眾所周知,乾隆的另一大愛好是蓋章,《鳥譜》自然沒能逃過。每冊開篇第一幅畫,都鈐有“重華宮鑒藏寶”之印,每冊最初和最末還鈐有“五福五代堂寶”“八徵耄念之寶”“太上皇帝之寶”之璽,足見他對這套書的喜愛。
雖然廣有四海,但乾隆并不能事事親見,他和普通人一樣渴望了解大千世界中的奇珍異獸。在沒有攝像機的年代,要滿足好奇心那么強的皇帝的需求,畫師們也是很努力的。在乾隆在位時期(1736年——1795年),宮廷畫院非常重視以風土人情、歷史事件、苑囿風光、飛禽走獸、花卉草蟲為題材創(chuàng)作繪畫作品。
《獸譜》的繪制起止時間和《鳥譜》的一樣,由余省和張為邦按照《鳥譜》的體例和樣式編輯,按照《古今圖書集成·禽蟲典》中百獸的形象繪制。實施這項工程的官方理由是以“百獸呈祥”來彰顯國家富強、撫有四海、萬國來朝的景象。但我相信,其實就是為了滿足乾隆的好奇心。
《獸譜》中有神獸、普通獸、異國獸。神獸雖然僅見于傳說,但在書中所占比例較大。比如麒麟,在《禮記·禮運第九》《漢魏六朝筆記小說大觀·拾遺記》《春秋公羊傳·哀公十四年》等古籍中均有記載。在中國古代神話傳說中,麒麟往往與龍、鳳、龜組團出道,團名“四靈”,麒麟為首。如果去故宮參觀,可以去慈寧宮看看,門口就守著一對鎏金麒麟,昂首挺胸,怒目圓睜,端的是皇家威嚴。

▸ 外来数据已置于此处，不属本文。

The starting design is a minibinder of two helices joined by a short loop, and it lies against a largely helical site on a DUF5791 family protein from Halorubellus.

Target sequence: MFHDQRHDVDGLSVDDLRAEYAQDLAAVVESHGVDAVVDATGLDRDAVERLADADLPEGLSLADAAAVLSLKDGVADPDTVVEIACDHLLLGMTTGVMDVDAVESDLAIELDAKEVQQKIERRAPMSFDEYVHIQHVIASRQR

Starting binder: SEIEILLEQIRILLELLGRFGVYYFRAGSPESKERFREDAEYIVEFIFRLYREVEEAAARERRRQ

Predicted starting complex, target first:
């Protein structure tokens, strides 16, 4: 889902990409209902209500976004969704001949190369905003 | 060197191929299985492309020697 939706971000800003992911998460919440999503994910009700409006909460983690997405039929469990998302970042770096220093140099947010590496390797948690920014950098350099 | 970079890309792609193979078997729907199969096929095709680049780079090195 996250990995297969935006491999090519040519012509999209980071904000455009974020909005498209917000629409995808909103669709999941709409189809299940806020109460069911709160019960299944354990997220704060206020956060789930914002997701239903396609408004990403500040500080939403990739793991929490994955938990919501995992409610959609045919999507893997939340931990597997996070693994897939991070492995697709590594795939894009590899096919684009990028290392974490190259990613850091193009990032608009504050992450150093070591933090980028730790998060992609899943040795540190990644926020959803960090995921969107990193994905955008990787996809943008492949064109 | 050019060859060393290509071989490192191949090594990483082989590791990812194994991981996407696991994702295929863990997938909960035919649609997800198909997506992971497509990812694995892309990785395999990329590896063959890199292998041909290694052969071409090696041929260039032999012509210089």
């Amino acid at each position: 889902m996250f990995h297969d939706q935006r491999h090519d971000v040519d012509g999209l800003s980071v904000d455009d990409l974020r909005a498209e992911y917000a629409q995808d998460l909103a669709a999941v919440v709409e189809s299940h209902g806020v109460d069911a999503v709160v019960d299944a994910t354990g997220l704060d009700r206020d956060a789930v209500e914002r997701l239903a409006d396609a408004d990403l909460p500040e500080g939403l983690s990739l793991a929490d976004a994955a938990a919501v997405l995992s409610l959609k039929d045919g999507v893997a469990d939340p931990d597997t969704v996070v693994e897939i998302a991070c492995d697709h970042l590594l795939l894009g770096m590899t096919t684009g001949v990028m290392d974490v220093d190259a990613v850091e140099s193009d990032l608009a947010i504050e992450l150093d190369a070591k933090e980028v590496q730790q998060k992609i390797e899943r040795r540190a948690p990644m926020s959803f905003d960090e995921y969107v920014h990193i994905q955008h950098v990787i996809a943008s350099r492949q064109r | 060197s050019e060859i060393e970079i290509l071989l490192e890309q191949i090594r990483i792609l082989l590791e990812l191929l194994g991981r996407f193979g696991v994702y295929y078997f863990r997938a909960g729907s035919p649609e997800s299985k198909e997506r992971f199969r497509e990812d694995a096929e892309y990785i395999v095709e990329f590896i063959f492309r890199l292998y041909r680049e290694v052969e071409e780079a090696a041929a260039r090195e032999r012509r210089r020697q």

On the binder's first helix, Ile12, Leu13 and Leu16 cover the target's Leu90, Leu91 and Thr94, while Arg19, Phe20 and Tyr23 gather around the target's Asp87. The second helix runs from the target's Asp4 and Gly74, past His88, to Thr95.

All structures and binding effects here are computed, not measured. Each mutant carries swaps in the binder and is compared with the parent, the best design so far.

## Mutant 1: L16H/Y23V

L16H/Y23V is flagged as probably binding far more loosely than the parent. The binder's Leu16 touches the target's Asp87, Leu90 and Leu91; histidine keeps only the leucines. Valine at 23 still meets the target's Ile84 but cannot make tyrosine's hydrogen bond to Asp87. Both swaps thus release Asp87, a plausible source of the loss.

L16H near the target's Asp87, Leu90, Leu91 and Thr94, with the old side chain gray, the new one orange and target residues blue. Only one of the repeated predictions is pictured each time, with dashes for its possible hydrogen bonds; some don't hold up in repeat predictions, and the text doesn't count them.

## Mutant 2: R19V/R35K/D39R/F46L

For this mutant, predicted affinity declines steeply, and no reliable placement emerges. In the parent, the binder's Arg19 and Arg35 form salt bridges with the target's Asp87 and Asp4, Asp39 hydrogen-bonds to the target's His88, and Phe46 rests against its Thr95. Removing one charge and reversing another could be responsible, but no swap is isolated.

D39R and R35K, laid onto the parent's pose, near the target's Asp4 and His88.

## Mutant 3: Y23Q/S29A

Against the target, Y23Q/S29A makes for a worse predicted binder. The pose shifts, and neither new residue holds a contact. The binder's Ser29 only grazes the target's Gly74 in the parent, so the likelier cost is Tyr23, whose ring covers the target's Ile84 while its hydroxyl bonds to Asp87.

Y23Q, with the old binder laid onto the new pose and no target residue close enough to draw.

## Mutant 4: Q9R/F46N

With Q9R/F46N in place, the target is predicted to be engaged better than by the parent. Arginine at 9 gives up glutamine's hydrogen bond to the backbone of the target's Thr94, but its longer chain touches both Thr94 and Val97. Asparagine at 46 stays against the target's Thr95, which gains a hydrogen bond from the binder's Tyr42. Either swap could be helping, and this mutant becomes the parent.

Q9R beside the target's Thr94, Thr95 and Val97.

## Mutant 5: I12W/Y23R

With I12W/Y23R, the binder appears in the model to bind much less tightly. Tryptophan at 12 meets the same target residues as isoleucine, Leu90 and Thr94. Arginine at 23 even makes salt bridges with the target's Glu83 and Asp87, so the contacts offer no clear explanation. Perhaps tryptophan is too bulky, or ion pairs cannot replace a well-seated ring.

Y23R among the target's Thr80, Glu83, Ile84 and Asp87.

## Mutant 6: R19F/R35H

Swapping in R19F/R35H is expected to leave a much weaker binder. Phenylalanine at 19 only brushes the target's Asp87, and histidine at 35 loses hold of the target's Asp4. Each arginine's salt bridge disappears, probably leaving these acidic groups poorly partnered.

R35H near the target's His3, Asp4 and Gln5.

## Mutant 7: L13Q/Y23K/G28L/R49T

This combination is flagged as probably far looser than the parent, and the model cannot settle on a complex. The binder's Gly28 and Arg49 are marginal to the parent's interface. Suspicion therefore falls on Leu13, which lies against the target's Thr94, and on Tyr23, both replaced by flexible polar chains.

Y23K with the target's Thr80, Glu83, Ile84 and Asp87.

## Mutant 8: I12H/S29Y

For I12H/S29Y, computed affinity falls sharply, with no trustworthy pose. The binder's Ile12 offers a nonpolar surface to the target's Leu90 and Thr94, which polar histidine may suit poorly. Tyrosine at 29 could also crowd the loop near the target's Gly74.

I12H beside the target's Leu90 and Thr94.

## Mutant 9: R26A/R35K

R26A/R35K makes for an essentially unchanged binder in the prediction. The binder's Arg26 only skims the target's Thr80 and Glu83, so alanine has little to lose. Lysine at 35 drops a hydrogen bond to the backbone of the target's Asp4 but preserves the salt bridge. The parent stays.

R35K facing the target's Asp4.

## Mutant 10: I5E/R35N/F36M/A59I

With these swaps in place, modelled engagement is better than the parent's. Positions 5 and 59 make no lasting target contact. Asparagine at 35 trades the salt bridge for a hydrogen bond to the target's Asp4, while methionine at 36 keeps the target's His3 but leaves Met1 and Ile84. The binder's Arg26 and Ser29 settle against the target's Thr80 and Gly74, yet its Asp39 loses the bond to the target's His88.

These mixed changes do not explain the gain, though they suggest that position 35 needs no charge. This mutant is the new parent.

說到神獸,另一部動物圖譜的來歷就更傳奇了。《海錯圖》,由康熙年間來自民間的博物學高手聶璜,歷經(jīng)幾十年,遍訪各地江海湖泊,考察繪制而成。“錯”,是種類繁多的意思,早在漢代以前,人們就用“海錯”來指代各種海洋生物,后來漸漸成為海洋生物、海產(chǎn)品的總稱。
這部畫冊一度消失于民間,后在雍正朝時由大太監(jiān)蘇培盛帶入宮中,收入清宮造辦處。乾隆繼位后,非常看重這部畫冊,曾連下數(shù)道圣旨要求把這部畫冊送給他看,還讓人把這部畫冊重新修補、裝裱,并放在重華宮內(nèi),常常翻看。海和尚、潛牛、井魚、蛟、鹿魚化鹿……這些只聞其名甚至聞所未聞的動物,存在于《海錯圖》中,也存在于乾隆的腦海里。

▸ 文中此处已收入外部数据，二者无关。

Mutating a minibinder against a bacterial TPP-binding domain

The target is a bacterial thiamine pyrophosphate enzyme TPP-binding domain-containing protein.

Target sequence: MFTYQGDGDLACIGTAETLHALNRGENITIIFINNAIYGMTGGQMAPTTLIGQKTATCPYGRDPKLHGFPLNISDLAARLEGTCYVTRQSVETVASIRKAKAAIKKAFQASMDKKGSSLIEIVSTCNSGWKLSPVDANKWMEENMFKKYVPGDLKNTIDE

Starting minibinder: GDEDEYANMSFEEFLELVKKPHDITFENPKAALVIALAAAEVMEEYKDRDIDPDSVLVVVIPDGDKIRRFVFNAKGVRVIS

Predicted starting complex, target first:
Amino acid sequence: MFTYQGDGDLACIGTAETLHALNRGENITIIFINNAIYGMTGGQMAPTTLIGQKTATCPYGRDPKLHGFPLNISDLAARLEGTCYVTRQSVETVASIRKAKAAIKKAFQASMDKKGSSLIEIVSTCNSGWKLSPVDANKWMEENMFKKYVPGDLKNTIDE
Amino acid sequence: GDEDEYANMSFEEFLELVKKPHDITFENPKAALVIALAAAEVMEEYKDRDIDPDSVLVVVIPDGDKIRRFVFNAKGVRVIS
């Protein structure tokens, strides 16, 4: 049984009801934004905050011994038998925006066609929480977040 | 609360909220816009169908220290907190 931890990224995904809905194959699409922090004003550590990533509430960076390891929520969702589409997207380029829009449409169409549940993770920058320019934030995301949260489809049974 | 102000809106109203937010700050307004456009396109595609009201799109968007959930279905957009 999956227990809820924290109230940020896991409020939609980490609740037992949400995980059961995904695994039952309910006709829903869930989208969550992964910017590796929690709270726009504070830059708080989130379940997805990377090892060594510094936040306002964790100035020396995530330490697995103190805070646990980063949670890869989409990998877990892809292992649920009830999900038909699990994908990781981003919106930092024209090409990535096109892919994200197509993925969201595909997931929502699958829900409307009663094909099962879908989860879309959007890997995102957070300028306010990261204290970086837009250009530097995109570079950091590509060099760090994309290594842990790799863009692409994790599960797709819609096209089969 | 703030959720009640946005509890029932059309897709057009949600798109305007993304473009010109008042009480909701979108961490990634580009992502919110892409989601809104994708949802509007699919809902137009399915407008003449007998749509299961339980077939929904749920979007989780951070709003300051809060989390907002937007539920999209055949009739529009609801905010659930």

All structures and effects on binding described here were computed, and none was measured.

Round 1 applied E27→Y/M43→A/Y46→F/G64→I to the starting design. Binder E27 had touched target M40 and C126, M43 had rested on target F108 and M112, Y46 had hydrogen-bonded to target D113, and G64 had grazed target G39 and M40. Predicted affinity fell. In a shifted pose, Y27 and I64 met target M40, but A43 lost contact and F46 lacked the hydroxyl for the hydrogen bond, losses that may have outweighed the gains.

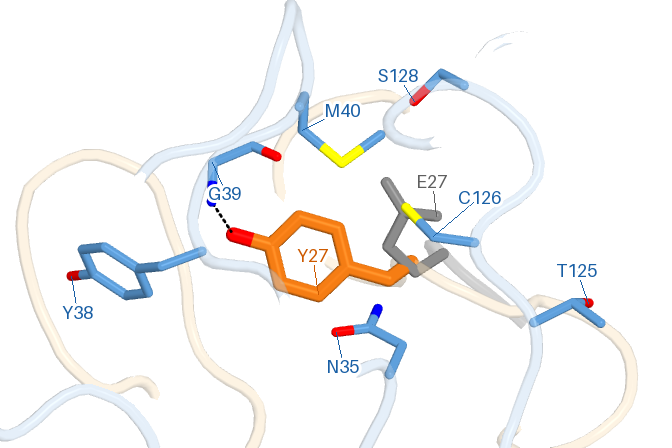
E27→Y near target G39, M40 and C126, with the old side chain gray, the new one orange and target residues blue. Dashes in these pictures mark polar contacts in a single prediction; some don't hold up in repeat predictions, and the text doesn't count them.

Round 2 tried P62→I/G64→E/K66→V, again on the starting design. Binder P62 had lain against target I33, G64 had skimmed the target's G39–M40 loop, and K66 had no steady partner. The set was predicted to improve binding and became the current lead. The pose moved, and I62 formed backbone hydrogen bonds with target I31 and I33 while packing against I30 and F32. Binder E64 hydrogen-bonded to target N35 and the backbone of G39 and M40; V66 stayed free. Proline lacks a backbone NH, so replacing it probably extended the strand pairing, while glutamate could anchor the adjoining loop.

至此,乾隆集齊了《鳥譜》《獸譜》《海錯圖》三大清宮版“神奇動物在哪里”,大大滿足了其無處安放的好奇心,一個被皇位耽誤的動物學家終于找到了理想安放之所。幾百年過去了,那些讓乾隆手不釋卷的很多神奇動物,人們已經(jīng)找到了原型,或者證實了其謬誤。